What this means, of course, is that the EU is now admitting that the full bank debt repayment policy it imposed on Ireland, either in September 2008 or in the couple of years after that, was wrong. 

Forcing Ireland to transform all the private bank debt into sovereign taxpayer debt was wrong.

Despite this effective admission, however, the EU is not changing its policy towards Ireland on the debt question.   We got a half promise last year that private bank debt and sovereign debt would be separated in EU countries that got into trouble.  

We argued that this should be applied retrospectively to us.   But so far, despite the Cyprus deal, nothing has been done.

If it did happen, the new EU financial rescue funds could take over our bank debt and leave the Irish taxpayer to deal with our budget deficit debt.  If Spain and Italy get into deeper trouble, you can be sure that some variation of this will happen.  Either that or more depositors/bondholders will be getting a haircut.

Ireland's problem is that it was the first country to get into trouble, and since then the rules of the game have changed. And in spite of all the sympathetic guff from our "colleagues" in Europe, no one cares too much that we have been left holding a very bad hand.

As you know, we recently got a deal from Europe on about half of our bank debt mountain (the Anglo-Irish half) which extended our repayment time for that part of the bailout money by a couple of decades.   But, crucially, it did not include any debt write down. 

We are also campaigning in Europe for a similar deal on the rest of the bank debt mountain, to push our bailout repayments on that out into the future.  But again there is no suggestion of a write down.

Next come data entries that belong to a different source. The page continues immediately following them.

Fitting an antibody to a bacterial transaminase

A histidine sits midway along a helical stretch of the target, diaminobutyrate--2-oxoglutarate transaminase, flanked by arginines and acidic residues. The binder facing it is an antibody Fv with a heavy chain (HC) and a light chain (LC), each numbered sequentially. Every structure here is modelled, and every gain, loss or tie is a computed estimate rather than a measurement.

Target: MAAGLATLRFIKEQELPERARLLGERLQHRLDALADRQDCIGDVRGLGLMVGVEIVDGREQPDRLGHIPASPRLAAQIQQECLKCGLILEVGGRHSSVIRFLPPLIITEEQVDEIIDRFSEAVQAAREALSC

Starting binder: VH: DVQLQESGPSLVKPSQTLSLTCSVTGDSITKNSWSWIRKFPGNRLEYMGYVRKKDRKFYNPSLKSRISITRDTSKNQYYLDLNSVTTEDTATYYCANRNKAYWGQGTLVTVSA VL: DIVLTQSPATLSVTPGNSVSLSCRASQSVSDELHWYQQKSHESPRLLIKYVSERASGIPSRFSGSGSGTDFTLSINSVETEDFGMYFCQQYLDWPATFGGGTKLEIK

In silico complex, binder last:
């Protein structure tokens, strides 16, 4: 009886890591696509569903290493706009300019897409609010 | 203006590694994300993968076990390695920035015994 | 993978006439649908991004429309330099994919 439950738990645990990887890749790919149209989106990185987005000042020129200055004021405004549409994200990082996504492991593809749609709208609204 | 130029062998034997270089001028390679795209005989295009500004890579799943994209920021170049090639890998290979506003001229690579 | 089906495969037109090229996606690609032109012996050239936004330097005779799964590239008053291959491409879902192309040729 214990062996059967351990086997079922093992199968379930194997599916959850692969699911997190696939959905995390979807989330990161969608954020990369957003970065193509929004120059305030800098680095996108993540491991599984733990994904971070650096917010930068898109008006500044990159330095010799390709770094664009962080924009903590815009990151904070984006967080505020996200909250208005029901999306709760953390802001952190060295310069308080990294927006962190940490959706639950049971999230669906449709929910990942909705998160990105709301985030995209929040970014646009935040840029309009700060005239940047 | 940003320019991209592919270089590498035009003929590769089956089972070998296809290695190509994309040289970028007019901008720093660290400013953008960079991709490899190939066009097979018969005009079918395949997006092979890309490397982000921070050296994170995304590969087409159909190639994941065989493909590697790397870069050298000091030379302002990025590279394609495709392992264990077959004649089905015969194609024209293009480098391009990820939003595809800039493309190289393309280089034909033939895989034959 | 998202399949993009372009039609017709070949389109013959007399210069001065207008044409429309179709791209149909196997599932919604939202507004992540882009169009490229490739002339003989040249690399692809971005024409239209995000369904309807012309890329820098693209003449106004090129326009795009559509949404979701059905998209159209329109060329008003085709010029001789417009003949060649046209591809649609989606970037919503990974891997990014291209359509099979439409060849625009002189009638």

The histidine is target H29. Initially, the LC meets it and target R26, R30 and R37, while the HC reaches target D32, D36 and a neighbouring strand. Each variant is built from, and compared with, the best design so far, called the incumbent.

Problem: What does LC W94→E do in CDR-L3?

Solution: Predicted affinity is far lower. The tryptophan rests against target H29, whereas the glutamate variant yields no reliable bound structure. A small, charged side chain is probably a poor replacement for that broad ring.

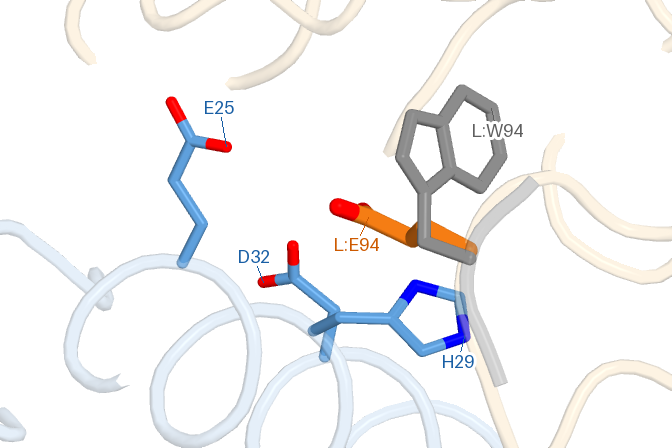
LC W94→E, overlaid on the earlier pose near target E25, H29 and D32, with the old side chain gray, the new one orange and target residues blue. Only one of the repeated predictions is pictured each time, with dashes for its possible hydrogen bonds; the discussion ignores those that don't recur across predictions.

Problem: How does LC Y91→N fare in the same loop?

Morally, all of this stinks.  Ireland was forced into the dire position it is now in by the EU, but Europe does not want to share the cost of what has happened to us.  They refuse to help even though it was saving European banks and the euro that got us into the mess.  

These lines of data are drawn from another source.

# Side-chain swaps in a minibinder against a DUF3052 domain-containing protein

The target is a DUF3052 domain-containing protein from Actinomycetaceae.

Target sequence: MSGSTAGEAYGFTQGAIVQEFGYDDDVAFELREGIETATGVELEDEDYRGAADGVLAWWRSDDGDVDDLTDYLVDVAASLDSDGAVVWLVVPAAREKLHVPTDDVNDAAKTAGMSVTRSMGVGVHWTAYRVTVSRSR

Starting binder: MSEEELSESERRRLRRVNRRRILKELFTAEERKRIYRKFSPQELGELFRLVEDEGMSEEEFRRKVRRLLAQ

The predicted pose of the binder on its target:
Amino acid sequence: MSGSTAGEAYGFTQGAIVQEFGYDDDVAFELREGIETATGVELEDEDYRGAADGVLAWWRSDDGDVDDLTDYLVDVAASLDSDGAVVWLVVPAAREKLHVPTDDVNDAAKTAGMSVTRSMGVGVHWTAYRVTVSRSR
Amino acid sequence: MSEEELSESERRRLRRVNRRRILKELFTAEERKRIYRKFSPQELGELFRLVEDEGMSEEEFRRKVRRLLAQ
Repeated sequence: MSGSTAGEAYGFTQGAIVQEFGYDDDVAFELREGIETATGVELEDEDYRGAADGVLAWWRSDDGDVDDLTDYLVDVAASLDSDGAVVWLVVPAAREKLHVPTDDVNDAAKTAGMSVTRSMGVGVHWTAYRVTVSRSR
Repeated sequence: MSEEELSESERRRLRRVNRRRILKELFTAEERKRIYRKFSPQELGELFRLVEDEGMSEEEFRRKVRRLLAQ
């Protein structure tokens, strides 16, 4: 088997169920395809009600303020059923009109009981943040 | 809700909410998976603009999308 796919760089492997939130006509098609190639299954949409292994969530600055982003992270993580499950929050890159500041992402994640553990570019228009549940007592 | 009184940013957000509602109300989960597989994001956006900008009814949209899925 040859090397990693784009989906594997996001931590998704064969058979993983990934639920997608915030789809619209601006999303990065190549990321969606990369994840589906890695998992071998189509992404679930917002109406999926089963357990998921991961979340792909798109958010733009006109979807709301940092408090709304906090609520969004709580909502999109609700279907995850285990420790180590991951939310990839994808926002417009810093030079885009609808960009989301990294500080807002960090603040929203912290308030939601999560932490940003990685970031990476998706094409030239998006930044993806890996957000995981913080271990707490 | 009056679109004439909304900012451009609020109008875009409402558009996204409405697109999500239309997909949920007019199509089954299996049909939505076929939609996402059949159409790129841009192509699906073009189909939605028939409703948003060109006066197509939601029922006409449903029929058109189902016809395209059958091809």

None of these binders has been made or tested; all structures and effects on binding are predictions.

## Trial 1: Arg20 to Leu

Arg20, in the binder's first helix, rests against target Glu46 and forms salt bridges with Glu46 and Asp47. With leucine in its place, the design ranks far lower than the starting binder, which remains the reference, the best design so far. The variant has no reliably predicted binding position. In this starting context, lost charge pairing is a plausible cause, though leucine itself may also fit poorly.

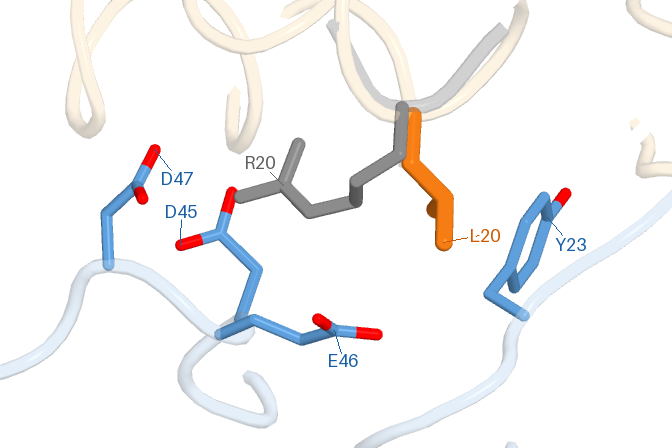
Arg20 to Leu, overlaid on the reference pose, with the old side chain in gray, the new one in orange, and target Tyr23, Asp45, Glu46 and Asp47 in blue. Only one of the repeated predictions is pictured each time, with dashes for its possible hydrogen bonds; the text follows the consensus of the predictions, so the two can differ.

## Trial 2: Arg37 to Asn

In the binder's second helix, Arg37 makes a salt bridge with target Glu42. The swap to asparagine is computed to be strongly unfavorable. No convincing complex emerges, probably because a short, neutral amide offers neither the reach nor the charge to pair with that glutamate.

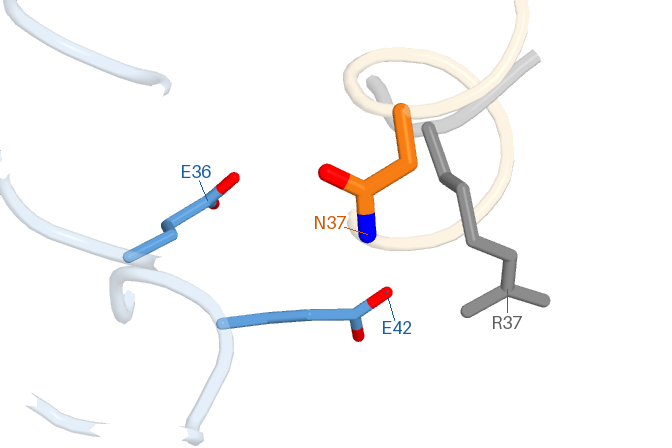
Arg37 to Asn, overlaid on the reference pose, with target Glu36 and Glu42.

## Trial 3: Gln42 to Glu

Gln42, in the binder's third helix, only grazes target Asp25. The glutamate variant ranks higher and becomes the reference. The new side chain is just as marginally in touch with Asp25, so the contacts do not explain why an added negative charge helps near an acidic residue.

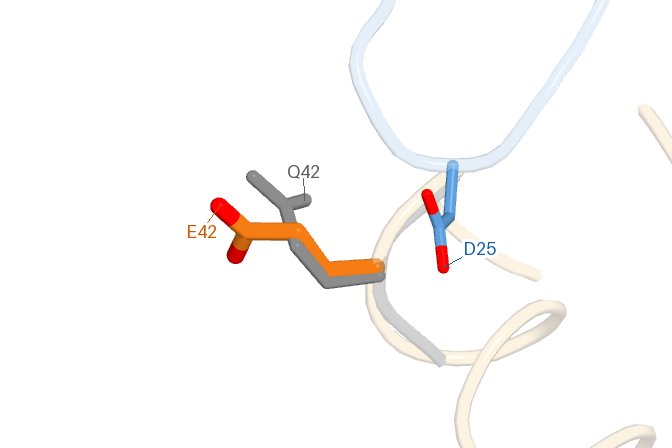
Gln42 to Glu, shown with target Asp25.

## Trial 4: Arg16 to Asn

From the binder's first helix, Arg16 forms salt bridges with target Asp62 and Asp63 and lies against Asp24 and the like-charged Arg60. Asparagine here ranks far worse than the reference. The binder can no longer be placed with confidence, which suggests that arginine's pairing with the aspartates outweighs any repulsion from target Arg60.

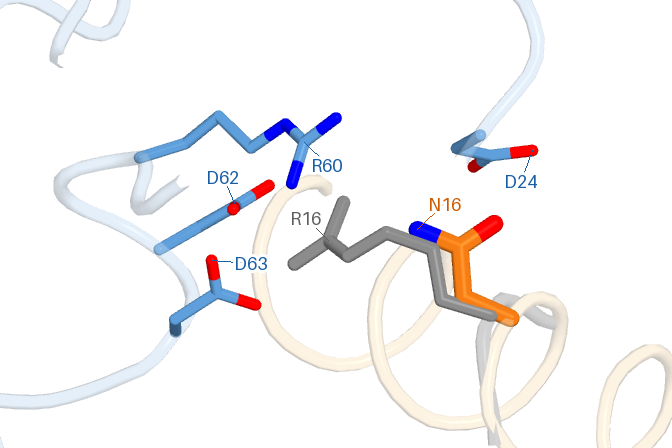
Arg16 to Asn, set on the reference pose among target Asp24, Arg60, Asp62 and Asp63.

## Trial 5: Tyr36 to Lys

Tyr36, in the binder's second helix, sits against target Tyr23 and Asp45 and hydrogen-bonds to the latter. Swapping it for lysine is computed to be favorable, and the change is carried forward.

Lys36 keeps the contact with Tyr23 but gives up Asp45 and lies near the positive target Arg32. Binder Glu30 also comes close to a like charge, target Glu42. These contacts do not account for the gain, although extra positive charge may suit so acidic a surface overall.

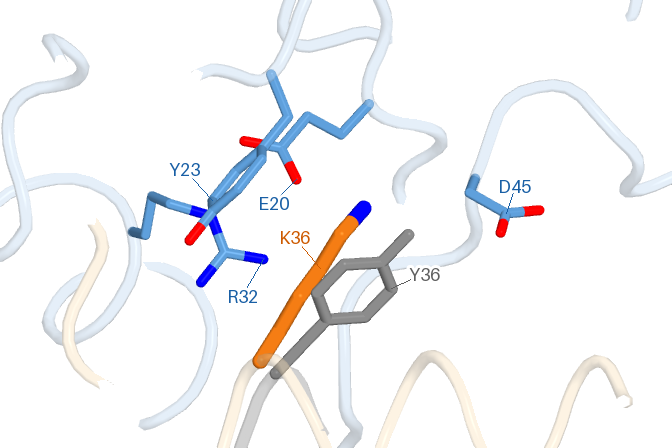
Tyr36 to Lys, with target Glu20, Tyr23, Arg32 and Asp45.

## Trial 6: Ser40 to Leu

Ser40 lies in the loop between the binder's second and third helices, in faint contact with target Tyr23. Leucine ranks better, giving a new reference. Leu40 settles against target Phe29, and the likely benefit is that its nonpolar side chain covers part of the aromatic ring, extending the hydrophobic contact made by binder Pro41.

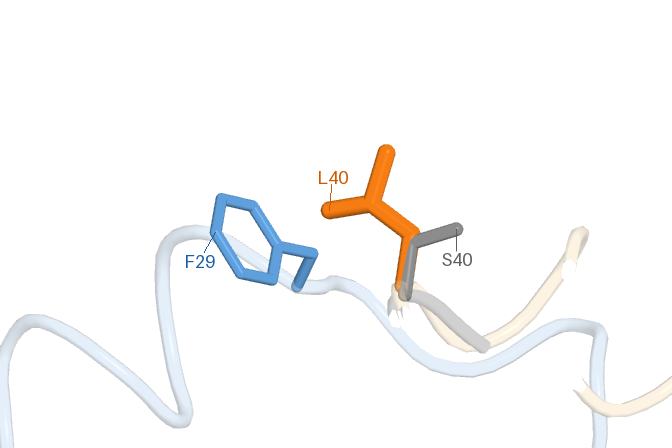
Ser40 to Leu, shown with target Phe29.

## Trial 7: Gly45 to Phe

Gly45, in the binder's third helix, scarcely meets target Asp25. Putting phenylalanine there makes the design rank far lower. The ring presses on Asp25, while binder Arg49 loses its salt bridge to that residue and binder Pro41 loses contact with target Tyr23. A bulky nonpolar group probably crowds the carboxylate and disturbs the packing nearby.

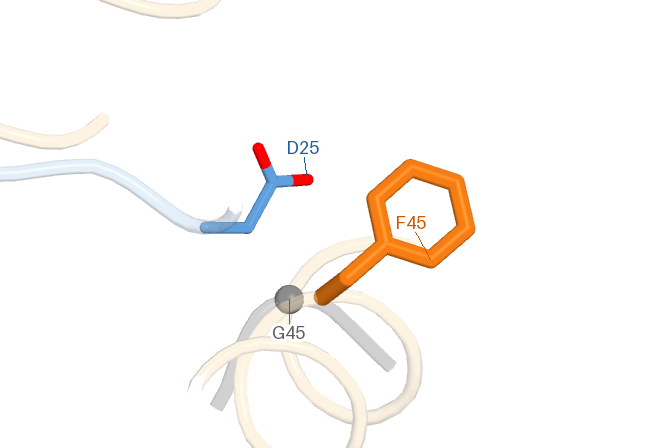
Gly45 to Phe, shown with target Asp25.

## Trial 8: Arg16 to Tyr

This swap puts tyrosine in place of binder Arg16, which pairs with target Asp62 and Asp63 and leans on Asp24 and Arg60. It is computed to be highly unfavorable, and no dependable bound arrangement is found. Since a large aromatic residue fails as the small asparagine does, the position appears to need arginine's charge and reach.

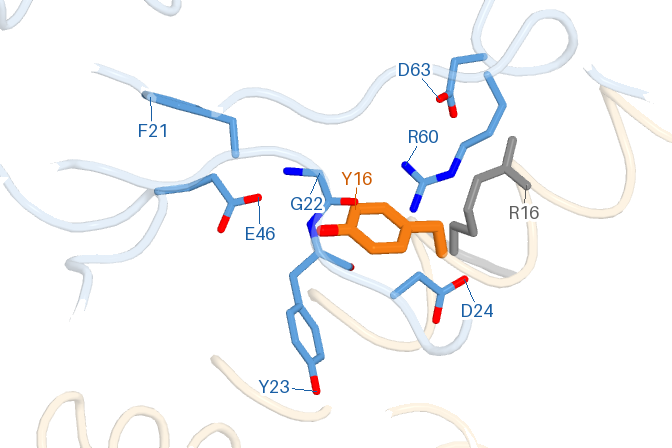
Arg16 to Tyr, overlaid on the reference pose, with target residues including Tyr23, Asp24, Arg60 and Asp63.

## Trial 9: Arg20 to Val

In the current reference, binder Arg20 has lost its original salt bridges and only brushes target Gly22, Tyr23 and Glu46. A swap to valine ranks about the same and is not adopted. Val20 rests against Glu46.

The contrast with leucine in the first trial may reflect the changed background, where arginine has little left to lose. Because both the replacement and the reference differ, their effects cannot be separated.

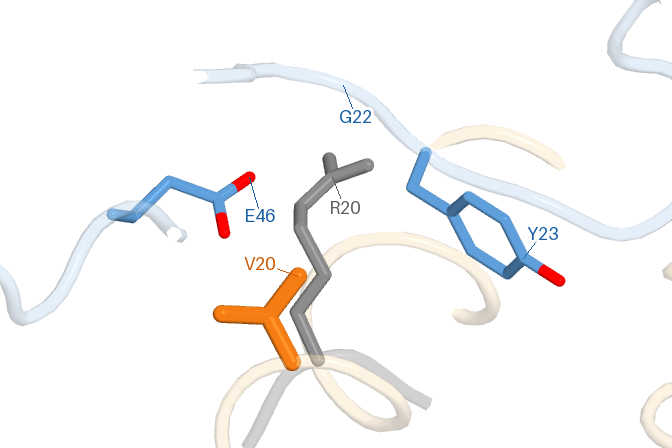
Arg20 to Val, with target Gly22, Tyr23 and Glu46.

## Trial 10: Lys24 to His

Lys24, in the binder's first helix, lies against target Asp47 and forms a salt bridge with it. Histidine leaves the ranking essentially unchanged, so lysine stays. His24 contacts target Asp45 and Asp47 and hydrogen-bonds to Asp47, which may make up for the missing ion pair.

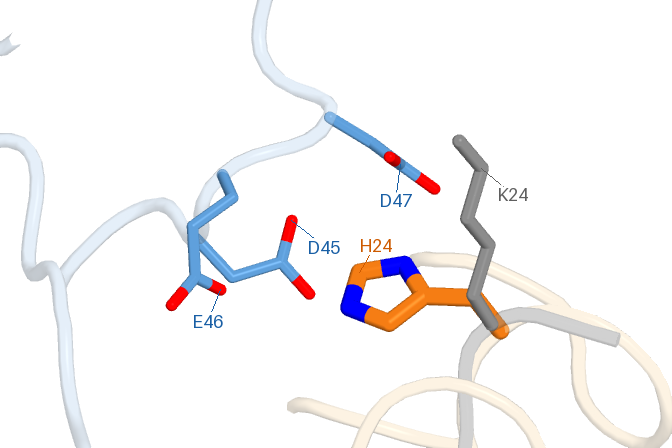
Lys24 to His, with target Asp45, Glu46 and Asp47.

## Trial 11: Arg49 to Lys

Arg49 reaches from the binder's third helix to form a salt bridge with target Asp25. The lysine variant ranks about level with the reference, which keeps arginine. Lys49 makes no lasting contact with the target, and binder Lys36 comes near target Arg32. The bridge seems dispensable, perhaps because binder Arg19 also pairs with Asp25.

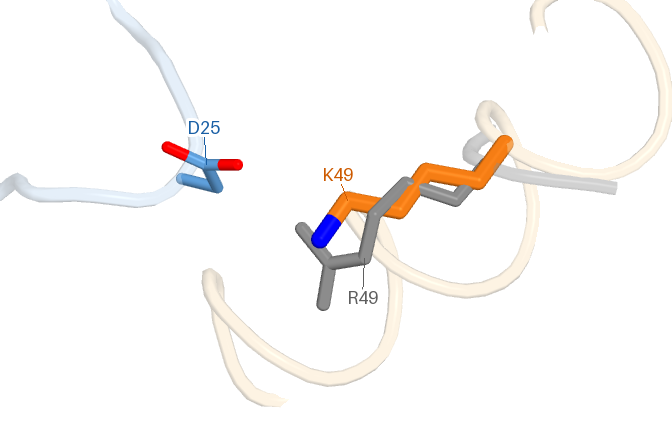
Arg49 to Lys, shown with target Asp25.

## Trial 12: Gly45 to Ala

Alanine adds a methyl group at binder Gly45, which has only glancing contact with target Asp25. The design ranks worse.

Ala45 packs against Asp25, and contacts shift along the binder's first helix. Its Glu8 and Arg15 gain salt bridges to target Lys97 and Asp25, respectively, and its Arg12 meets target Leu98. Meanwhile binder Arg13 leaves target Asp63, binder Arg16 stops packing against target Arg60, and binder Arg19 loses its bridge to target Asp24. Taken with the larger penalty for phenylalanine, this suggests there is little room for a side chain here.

Europe thinks it's okay now to change policy and offer different solutions to other countries, and that Ireland's taxpayers should carry on as before bearing a huge repayment burden.

The end of the state guarantee last week does not change any of this.  Nor does it mean Irish banks are out of the woods.  

There's a mountain of bad domestic mortgage debt coming down the tracks here which could make the Irish banks insolvent again.   Unless of course the Irish government puts more borrowed billions into them and the Irish taxpayer is again left to pay the bill.  Watch this space.